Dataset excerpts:
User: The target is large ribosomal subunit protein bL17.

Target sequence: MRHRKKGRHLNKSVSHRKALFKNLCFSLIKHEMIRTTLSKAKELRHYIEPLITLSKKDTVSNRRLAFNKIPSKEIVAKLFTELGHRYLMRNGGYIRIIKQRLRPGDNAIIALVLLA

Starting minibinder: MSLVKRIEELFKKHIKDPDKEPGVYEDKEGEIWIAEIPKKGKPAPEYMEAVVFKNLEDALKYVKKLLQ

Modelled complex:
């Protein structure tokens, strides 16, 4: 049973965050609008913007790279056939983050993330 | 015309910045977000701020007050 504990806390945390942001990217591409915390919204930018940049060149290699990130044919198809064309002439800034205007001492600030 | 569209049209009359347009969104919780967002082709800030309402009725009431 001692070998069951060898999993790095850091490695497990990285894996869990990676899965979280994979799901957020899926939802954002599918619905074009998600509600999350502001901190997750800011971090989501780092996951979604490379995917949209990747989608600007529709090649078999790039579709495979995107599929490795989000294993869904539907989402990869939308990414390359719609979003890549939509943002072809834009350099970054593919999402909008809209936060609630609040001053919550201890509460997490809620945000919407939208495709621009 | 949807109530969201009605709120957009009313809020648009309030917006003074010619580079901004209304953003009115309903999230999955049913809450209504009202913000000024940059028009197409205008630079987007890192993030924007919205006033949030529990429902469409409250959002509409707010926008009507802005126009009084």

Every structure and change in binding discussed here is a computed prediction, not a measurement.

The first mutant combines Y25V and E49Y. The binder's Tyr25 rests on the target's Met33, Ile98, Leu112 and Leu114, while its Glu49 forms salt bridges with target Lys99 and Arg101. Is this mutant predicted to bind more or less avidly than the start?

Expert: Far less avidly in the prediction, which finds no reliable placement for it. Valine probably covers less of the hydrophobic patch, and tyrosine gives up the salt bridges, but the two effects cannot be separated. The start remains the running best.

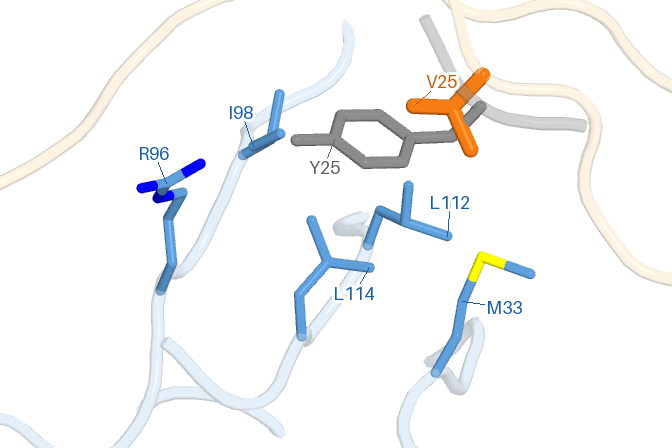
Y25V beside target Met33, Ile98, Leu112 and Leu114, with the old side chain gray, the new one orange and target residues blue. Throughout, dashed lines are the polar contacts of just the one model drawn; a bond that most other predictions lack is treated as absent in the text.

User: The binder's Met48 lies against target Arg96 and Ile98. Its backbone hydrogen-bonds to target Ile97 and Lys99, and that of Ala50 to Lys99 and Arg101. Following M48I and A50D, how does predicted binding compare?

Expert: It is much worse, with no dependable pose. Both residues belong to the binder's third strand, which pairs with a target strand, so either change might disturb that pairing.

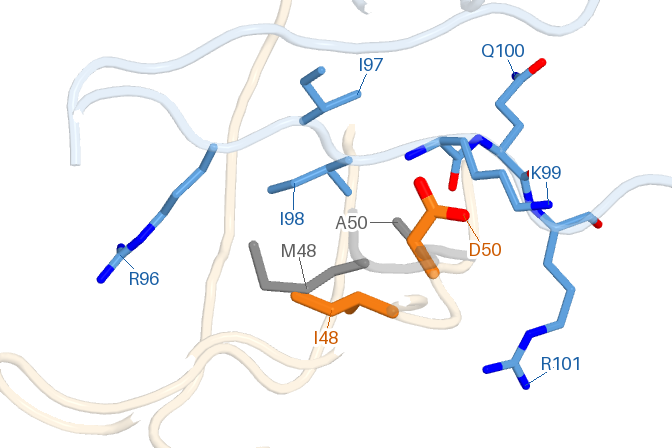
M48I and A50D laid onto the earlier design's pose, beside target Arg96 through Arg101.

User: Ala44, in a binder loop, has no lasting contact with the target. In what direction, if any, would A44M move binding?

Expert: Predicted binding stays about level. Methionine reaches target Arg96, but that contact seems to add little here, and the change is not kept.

Exercise prompt >> The answer should consist of all lines from the records above that hold the word "bridges".

Answer to the problem >>
The first mutant combines Y25V and E49Y. The binder's Tyr25 rests on the target's Met33, Ile98, Leu112 and Leu114, while its Glu49 forms salt bridges with target Lys99 and Arg101. Is this mutant predicted to bind more or less avidly than the start?
Expert: Far less avidly in the prediction, which finds no reliable placement for it. Valine probably covers less of the hydrophobic patch, and tyrosine gives up the salt bridges, but the two effects cannot be separated. The start remains the running best.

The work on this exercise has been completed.